Именно это открытие в современной русской литературе представляется мне событийным. Прежде всего потому, что писатель нашел – обнаружил и предъявил – «действующую модель» демиургова строительства. Увидел себя – маленький фрагмент – с точки зрения Бога. И тем самым приоткрыл вектор вертикали взаимоконтакта Человек – Бог. Сочинитель, оставаясь на протяжении всего повествования самым неярким, непроявленным персонажем, лишенным индивидуальных черт и особенностей, самым неглавным и неколоритным, – выходит на авансцену по уровню собственной внутренней высоты. На протяжении всего сюжета он только смотрел и слушал. Его остраненность, дистанцированность от других персонажей располагалась в горизонтальной плоскости: Сочинитель был не над своими случайными собутыльниками, а вне, особняком: равный среди равных по одному – главному на момент прозрения – параметру: как пьющий среди пьющих.

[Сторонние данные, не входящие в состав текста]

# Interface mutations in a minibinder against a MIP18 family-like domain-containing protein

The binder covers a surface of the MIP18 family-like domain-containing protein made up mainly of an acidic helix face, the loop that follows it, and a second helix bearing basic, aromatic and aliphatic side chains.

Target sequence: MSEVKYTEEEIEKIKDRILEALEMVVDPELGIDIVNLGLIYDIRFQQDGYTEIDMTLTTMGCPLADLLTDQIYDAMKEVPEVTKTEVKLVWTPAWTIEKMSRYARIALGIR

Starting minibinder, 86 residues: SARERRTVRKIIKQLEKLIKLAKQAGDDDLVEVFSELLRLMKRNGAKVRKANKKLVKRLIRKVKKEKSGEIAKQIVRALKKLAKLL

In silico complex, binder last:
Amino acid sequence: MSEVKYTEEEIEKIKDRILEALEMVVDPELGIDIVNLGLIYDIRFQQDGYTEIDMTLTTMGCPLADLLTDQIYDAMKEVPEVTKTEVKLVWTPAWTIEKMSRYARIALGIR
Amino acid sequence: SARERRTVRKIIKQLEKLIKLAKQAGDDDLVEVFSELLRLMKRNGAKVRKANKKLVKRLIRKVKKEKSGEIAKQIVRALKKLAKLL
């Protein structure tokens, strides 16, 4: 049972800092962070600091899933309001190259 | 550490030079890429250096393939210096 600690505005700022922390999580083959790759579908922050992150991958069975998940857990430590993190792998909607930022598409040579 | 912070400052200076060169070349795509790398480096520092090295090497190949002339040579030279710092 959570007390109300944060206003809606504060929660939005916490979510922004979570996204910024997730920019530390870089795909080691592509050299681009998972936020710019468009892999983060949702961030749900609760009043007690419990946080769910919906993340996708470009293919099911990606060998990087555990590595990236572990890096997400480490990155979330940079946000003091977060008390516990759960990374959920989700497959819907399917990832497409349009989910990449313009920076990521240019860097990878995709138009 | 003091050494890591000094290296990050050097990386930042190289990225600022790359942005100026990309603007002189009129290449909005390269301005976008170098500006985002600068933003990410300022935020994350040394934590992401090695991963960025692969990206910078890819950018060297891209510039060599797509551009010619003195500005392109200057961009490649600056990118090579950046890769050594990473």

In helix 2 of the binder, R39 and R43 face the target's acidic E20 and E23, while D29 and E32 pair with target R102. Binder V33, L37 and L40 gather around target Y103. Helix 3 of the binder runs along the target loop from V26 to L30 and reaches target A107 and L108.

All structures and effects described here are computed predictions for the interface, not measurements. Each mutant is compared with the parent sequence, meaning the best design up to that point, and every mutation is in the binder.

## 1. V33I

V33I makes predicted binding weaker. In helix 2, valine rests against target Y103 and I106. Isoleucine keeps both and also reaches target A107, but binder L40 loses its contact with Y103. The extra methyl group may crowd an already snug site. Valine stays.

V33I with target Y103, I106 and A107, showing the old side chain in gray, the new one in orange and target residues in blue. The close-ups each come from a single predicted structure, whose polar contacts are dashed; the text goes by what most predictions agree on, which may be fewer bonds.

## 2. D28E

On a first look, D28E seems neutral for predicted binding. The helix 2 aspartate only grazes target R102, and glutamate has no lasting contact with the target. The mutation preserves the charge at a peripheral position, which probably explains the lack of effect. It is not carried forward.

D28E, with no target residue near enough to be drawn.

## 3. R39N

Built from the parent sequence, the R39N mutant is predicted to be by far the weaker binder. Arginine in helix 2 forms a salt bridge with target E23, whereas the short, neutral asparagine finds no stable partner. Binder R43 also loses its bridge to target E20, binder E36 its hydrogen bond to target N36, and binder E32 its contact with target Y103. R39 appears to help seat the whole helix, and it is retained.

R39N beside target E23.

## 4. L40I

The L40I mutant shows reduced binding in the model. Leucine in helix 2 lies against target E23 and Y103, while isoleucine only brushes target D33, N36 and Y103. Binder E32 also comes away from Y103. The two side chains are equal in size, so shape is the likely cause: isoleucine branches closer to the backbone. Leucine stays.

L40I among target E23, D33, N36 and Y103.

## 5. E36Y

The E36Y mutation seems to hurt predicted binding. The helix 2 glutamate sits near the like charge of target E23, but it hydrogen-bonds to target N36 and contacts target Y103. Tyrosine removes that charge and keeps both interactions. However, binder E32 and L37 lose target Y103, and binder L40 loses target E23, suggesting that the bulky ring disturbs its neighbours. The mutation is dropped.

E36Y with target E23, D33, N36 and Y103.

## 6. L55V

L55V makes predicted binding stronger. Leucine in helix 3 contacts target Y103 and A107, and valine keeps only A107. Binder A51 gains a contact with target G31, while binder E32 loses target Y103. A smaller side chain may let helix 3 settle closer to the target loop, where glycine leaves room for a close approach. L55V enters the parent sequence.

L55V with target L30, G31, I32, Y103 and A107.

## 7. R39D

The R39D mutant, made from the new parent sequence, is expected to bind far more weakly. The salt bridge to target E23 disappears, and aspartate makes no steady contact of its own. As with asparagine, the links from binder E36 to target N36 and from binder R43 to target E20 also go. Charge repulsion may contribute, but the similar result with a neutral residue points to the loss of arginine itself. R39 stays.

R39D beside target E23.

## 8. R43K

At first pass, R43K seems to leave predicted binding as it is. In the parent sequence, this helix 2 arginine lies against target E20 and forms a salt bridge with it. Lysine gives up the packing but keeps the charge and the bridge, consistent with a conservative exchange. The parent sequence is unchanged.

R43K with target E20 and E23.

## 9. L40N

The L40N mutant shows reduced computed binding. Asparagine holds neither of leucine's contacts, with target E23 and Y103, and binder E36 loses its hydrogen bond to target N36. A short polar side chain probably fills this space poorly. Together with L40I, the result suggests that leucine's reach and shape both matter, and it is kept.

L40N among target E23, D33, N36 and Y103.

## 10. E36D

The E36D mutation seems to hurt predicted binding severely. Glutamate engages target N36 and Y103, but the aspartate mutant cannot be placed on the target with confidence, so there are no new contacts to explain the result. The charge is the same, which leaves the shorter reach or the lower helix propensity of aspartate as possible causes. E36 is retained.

Неожиданно вектор контакта сместился, и обнаружилось размежевание: Сочинитель оказался городским – среди деревенских, уезжающим – среди остающихся, соглядатаем, свидетелем – среди покушающихся на убийство себя и – самое главное – посредником между людьми и Богом. Страшно выговорить, но – функционально – Сочинитель Алешковского выступил невольно в роли священника, принимающего исповедь. Не он сам, а другие герои по- ставили его выше себя и ситуации, в которую они попали, играя в «руру». И одному Сочинителю по воле Божией открылось двойное зрение: способность одномоментно узреть – по горизонтали – деревенских мужиков и их быт, и – по вертикали – задрав голову повыше в небо – прозреть Божий умысел и промысел.